======== Available data ========

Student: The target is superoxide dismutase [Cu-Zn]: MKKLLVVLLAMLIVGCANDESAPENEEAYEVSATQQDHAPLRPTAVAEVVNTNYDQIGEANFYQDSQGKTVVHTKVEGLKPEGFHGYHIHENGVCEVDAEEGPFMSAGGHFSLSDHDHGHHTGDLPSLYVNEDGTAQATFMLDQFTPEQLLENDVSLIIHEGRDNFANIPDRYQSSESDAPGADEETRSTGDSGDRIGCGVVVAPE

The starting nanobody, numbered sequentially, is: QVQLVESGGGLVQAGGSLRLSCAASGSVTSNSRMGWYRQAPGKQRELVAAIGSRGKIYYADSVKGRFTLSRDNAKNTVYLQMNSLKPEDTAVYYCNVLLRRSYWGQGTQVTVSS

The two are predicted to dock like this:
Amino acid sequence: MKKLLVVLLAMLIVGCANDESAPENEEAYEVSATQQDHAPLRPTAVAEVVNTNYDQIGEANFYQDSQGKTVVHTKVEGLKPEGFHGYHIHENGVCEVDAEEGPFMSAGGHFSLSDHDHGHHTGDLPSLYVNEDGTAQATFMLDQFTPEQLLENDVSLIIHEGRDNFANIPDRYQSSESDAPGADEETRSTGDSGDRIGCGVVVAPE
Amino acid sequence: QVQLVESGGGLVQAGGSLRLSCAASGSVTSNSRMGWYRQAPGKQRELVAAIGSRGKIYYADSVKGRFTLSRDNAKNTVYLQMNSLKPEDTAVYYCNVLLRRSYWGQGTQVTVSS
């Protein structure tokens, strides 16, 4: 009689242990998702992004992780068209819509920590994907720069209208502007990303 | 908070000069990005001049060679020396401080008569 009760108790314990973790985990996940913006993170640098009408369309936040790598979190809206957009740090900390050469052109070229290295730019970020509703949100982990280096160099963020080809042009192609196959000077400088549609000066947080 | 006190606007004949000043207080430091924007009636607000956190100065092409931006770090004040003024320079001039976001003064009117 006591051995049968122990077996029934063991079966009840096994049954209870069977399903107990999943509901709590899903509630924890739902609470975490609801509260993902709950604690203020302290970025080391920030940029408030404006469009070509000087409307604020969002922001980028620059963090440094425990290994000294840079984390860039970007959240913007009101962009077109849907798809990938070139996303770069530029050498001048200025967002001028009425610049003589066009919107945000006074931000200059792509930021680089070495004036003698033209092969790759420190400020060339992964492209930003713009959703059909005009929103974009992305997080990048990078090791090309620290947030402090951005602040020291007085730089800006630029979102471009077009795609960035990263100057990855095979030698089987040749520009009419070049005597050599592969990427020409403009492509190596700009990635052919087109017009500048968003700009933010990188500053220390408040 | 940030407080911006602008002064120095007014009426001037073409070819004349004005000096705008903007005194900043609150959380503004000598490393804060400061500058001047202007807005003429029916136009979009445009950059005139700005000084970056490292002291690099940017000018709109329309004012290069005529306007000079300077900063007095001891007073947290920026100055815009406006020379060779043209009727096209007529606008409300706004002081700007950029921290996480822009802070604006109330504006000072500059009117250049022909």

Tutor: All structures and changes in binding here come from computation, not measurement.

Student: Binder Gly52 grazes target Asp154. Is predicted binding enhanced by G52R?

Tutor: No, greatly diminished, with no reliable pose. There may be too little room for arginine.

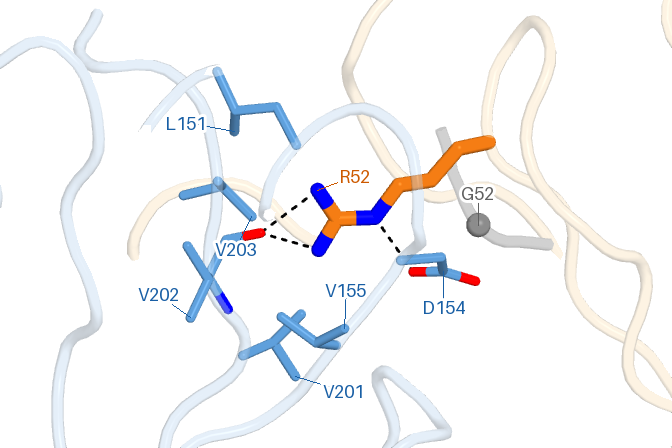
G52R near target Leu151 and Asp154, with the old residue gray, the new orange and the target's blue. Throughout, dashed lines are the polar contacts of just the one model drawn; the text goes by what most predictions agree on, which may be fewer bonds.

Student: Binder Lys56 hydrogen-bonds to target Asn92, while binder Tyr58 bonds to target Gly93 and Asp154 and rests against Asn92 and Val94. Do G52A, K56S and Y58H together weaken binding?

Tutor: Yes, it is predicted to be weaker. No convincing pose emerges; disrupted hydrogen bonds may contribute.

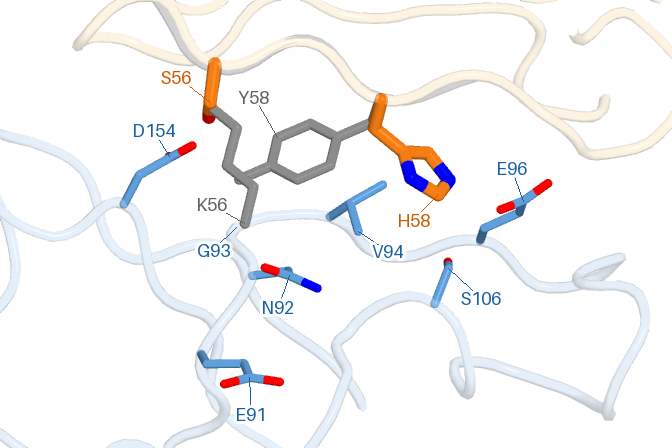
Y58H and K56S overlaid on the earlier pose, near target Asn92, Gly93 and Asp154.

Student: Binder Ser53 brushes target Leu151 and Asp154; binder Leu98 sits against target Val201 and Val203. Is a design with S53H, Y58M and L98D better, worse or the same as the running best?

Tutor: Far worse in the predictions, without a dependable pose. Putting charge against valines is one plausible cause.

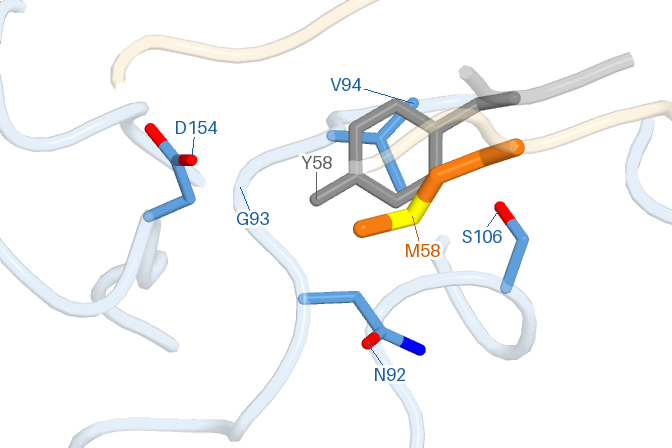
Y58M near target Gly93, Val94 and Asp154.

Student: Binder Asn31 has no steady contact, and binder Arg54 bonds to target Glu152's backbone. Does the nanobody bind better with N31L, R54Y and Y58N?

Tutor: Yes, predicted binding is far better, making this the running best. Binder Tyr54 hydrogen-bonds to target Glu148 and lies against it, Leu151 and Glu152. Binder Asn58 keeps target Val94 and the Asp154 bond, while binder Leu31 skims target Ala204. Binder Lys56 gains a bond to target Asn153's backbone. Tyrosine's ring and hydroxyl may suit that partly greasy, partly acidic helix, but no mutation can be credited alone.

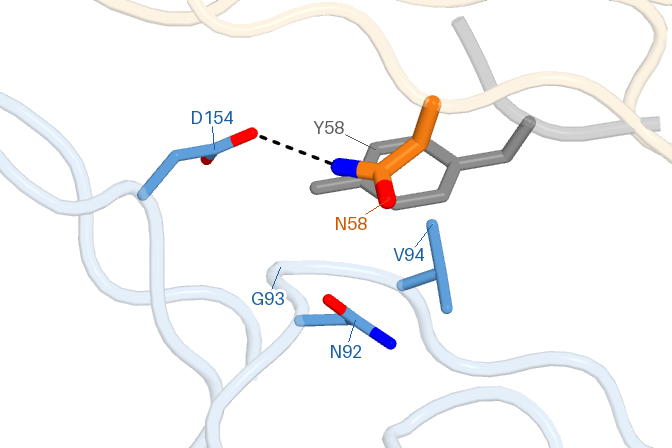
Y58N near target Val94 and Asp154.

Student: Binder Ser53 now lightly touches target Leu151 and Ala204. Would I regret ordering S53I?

========

→ **Activity**
Write out word for word the lines above that run from the one with "Tutor: All structures" to the one with "Student: Binder Lys56". Include both end lines; exclude the images.

→ **Task answer**
Tutor: All structures and changes in binding here come from computation, not measurement.

Student: Binder Gly52 grazes target Asp154. Is predicted binding enhanced by G52R?

Tutor: No, greatly diminished, with no reliable pose. There may be too little room for arginine.

G52R near target Leu151 and Asp154, with the old residue gray, the new orange and the target's blue. Throughout, dashed lines are the polar contacts of just the one model drawn; the text goes by what most predictions agree on, which may be fewer bonds.

Student: Binder Lys56 hydrogen-bonds to target Asn92, while binder Tyr58 bonds to target Gly93 and Asp154 and rests against Asn92 and Val94. Do G52A, K56S and Y58H together weaken binding?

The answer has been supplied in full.